Il ne faut pas perdre de vue que l’évêché de Liége a subi, à la lettre, l’expropriation de son petit séminaire, comme conséquence du traité, parce qu’il lui est impossible de conserver cet établissement sur le territoire du royaume des Pays-Bas. Dès lors, n’est-il pas équitable que la nation vienne au secours du diocèse ?
Veuillez remarquer qu’il s’agit d’un établissement public, et, ainsi que l’a dit l’honorable M. Lys, les petits séminaires sont en quelque sorte aussi nécessaires que les grands séminaires eux-mêmes. C’est ainsi que, malgré les termes équivoques de la loi du 25 ventôse an XII, il a été reconnu en France qu’il pouvait y avoir des petits séminaires dans tous les diocèses, Il y en avait aussi dans tous les diocèses de la Belgique.
Je dirai plus, c’est que les arrêts organiques du concordat de 1827, conclut sous le gouvernement des Pays-Bas, admettaient la division des séminaires et grands et petits séminaires. Indépendamment de l’exécution du concordat en ce sens, le simple bon sens l’indiquait. L’éducation du prêtre est une éducation à part ; elle ne peut être confondue avec l’éducation des laïques. Il est certain que, pour la vocation ecclésiastique, il faut prendre les jeunes gens dès leur début dans les études.
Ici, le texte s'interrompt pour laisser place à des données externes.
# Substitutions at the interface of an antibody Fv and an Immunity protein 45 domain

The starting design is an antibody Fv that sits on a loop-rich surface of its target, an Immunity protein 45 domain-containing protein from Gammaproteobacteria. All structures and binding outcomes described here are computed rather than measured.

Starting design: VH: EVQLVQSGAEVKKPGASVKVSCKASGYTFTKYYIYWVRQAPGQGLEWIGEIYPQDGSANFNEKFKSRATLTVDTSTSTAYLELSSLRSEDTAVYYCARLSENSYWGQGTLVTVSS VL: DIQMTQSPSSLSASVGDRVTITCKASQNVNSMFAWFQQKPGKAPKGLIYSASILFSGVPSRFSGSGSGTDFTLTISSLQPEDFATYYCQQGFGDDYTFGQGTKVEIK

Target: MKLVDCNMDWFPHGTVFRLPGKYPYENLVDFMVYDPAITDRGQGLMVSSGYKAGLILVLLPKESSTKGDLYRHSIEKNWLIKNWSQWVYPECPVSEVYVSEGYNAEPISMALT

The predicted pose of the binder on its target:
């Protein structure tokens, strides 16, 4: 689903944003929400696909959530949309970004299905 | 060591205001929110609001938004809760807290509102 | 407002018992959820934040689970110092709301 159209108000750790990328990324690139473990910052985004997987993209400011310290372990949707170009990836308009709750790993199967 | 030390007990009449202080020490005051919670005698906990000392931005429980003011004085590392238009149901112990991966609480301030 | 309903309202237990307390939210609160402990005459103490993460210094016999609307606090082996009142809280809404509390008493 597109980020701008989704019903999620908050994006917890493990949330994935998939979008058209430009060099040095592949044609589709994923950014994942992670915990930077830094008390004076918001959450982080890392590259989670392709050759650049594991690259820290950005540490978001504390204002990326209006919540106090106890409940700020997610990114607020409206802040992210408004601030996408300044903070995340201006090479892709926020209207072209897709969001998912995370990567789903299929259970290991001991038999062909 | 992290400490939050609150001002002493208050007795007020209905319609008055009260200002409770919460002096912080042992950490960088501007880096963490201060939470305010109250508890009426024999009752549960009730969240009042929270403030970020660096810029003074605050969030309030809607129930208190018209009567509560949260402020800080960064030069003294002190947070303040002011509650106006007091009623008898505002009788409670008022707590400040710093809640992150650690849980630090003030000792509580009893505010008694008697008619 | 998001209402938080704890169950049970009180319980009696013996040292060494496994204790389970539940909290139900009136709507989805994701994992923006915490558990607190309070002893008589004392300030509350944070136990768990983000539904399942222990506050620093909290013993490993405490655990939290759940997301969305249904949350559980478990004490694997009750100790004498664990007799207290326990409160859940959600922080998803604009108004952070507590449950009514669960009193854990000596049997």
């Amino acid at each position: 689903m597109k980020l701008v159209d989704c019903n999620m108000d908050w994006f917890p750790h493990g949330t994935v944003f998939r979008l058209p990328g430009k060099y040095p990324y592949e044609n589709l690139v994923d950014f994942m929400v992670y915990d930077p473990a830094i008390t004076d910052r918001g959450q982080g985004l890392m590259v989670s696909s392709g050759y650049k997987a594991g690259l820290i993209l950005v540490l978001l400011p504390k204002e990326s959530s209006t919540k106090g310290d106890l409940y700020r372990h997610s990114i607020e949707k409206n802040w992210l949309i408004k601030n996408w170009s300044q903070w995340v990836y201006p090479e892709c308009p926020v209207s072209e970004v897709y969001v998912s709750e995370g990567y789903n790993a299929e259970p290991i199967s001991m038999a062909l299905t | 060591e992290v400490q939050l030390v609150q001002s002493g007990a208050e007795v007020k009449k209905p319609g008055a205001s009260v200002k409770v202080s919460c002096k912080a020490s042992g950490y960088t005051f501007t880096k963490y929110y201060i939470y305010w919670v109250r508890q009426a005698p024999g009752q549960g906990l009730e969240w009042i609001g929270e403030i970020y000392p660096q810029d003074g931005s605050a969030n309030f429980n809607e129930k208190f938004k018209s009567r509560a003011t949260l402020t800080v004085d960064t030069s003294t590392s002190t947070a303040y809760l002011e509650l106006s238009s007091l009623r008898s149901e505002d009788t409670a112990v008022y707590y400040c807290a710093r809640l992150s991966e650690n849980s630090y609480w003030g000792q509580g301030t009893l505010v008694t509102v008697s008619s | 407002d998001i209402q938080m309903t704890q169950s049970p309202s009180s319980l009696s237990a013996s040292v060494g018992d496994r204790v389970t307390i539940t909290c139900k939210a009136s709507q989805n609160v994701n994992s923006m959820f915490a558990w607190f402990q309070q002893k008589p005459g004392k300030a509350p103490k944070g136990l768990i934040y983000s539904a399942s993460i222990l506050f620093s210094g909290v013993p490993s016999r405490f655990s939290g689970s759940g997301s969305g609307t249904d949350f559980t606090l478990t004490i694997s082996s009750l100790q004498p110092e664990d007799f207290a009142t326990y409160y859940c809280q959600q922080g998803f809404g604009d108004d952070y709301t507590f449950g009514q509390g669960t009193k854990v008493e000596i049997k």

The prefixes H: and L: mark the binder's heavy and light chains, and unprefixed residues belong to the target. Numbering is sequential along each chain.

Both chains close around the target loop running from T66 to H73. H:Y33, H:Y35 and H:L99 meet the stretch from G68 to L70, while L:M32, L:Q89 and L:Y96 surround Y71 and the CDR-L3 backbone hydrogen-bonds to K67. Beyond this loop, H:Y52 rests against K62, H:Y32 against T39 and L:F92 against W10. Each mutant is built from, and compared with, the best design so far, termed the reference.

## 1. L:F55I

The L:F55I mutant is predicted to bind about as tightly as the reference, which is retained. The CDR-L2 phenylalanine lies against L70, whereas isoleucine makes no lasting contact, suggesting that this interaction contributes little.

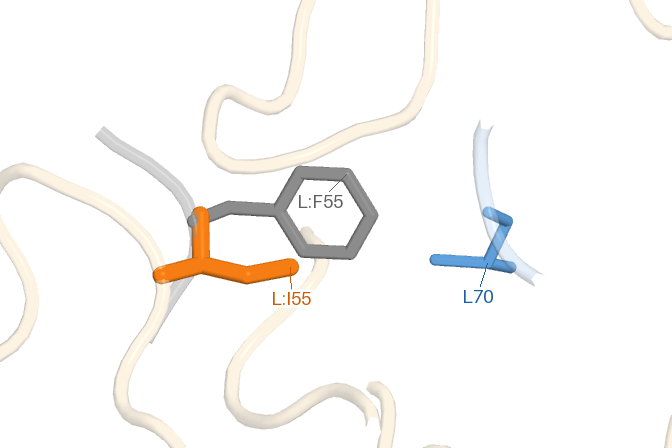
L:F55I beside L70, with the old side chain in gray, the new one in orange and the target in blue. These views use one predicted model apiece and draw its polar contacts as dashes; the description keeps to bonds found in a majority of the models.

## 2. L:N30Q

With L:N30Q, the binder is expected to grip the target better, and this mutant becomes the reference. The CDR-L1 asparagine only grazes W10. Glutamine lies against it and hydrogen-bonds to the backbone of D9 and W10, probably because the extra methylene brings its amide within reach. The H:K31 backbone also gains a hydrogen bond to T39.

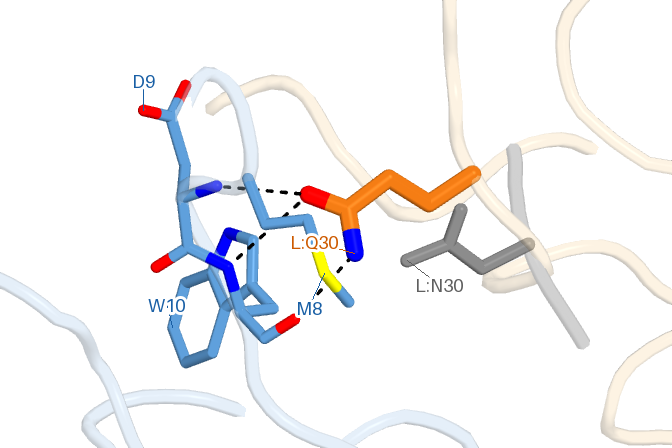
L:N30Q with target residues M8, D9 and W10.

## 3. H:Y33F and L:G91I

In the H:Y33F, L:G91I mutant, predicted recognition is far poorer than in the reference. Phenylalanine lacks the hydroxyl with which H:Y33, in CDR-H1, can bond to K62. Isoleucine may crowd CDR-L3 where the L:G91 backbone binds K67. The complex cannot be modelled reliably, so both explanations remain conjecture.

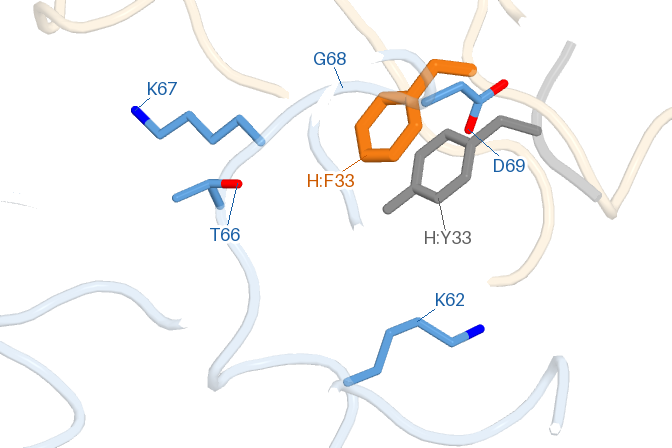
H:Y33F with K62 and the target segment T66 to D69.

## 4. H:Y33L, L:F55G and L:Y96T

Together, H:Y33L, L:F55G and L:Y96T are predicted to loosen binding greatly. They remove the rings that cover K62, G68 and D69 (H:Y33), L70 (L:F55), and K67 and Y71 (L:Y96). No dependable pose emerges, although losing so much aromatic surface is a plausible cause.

En France, le gouvernement avait été beaucoup plus loin ; il avait alloué pour l’éducation du clergé des bourses très considérables, applicables aux petits séminaires. Pourquoi l’a-t-il fait ? C’est qu’il y avait, dans le corps ecclésiastique, une lacune à laquelle il était de l'intérêt public de pourvoir. Cela était d’ailleurs dans l’esprit de dispositions légales antérieures. Les lois du 11 août et du 2 novembre 1789 justifient parfaitement l’allocation de sommes pour l’éducation du clergé, même dans les petits séminaires. La loi du 11 août 1789 contient cette disposition :
« Toutes les dîmes sont abolies, sauf à aviser aux moyens de subvenir d’une autre manière à la dépense du culte divin, à l’entretien des ministres des autels, au soulagement des pauvres, aux réparations et reconstructions des églises et presbytères, et à tous les établissements, séminaires, collèges, hôpitaux, communautés et autres, à l’entretien desquels elles sont affectées.
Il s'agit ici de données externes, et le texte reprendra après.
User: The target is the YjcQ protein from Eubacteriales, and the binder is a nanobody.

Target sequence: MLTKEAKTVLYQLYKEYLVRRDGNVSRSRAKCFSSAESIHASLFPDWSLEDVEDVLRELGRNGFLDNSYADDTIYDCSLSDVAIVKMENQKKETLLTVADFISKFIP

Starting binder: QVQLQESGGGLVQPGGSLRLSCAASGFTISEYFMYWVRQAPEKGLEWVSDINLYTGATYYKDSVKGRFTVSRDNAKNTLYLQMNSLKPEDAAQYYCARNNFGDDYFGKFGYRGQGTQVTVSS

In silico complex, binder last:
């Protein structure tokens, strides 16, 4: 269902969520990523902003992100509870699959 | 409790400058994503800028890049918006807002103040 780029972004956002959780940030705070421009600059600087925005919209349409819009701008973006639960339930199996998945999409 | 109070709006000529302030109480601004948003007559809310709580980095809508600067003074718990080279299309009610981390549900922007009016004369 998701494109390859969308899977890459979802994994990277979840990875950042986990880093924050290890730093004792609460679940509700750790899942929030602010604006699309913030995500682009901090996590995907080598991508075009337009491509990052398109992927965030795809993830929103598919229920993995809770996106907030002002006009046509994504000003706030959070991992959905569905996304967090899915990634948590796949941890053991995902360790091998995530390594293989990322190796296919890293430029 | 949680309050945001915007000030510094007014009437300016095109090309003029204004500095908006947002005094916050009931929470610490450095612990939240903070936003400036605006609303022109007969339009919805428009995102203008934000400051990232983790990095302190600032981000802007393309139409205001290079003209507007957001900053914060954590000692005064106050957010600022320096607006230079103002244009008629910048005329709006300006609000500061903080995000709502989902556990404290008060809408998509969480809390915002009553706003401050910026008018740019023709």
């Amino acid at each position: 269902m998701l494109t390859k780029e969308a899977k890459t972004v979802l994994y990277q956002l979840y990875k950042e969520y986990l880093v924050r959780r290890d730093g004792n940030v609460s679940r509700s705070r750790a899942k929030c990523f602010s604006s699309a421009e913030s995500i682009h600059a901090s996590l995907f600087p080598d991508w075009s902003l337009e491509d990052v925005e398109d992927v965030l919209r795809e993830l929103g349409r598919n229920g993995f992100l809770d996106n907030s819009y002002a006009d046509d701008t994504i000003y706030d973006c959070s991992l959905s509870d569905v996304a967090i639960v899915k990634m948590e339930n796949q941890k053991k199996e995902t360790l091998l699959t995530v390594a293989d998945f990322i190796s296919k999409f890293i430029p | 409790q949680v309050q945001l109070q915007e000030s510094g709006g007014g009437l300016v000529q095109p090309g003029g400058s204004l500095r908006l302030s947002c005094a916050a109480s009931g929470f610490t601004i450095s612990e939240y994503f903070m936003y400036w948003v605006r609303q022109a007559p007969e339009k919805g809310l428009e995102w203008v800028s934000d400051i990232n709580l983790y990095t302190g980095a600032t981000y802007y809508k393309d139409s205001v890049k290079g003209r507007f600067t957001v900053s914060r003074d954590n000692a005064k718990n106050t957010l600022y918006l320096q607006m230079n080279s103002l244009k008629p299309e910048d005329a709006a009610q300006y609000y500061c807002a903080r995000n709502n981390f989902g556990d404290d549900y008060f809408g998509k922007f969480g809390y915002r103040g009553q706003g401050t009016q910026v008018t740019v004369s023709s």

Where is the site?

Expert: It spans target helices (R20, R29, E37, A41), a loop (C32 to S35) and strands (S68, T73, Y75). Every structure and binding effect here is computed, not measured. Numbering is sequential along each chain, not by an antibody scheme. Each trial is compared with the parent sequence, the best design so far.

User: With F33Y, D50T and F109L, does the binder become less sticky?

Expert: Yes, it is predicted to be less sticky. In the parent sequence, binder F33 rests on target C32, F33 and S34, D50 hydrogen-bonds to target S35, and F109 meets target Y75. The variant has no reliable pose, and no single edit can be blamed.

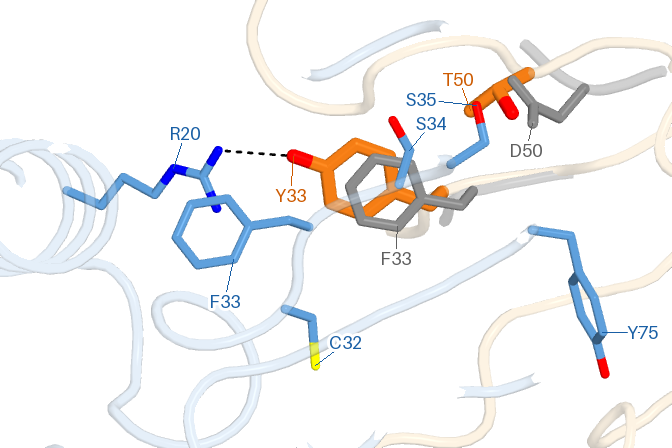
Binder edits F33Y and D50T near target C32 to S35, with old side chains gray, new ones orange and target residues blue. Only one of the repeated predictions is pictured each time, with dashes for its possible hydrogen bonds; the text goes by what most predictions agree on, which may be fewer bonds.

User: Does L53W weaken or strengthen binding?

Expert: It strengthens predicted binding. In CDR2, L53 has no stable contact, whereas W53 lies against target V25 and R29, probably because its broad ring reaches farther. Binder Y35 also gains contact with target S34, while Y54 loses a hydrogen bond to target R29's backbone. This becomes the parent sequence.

La loi du 2 novembre 1789, qui exproprie le clergé de ses propriétés, pose expressément le principe général de l’intervention de l’Etat pour subvenir aux frais du culte, frais dans lesquels sont évidemment compris les établissements nécessaires pour l’éducation des ecclésiastiques.
Cette loi est ainsi conçue :
« L’assemblée générale décrète :
« 1° Que tous les biens ecclésiastiques sont à la disposition de la nation, à la charge de pourvoir d’une manière convenable aux frais du culte, à l’entretien de ses ministres et au soulagement des pauvres sous la surveillance et d’après les instructions de la province. »
La loi du 11 août 1789, comme je viens de le dire, fait mention des séminaires auxquels les dîmes étaient précédemment affectées.
Le diocèse de Liége, par suite de ces lois, fut successivement exproprié de son grand et de son petit séminaire. Le grand séminaire a été rétabli par suite de différentes donations qui ont été autorisées. Le petit séminaire de Rolduc a été donné à l’évêché de Liége, et cette donation a été autorisée par le gouvernement des Pays-Bas. Le diocèse se trouve, par une conséquence directe du traité, exproprié du petit séminaire ; il y a nécessité urgente d’y pourvoir. De quelle manière le fera-t-on ? Sera-ce uniquement en ayant recours à la piété des fidèles ? Sera-ce concurremment avec un subside de l’Etat ? il est de toute évidence qu’il y a une équité rigoureuse de la part de l’Etat à subvenir à cette dépense ?
Veuillez remarquer que, quand même la chambre allouerait successivement les trois subsides de 100,000 francs, qui d’après l’exposé du gouvernement pourraient être réclamés, elle laisserait encore à la charge du diocèse une somme de 200,000 francs. La dépense à la charge du diocèse de Liége serait bien plus considérable encore s’il s’agissait d’obtenir un établissement équivalent à celui qu’il possède actuellement à Rolduc. En effet, à cet établissement se trouve jointe une école normale, dont il n’est nullement question dans la demande qui nous occupe.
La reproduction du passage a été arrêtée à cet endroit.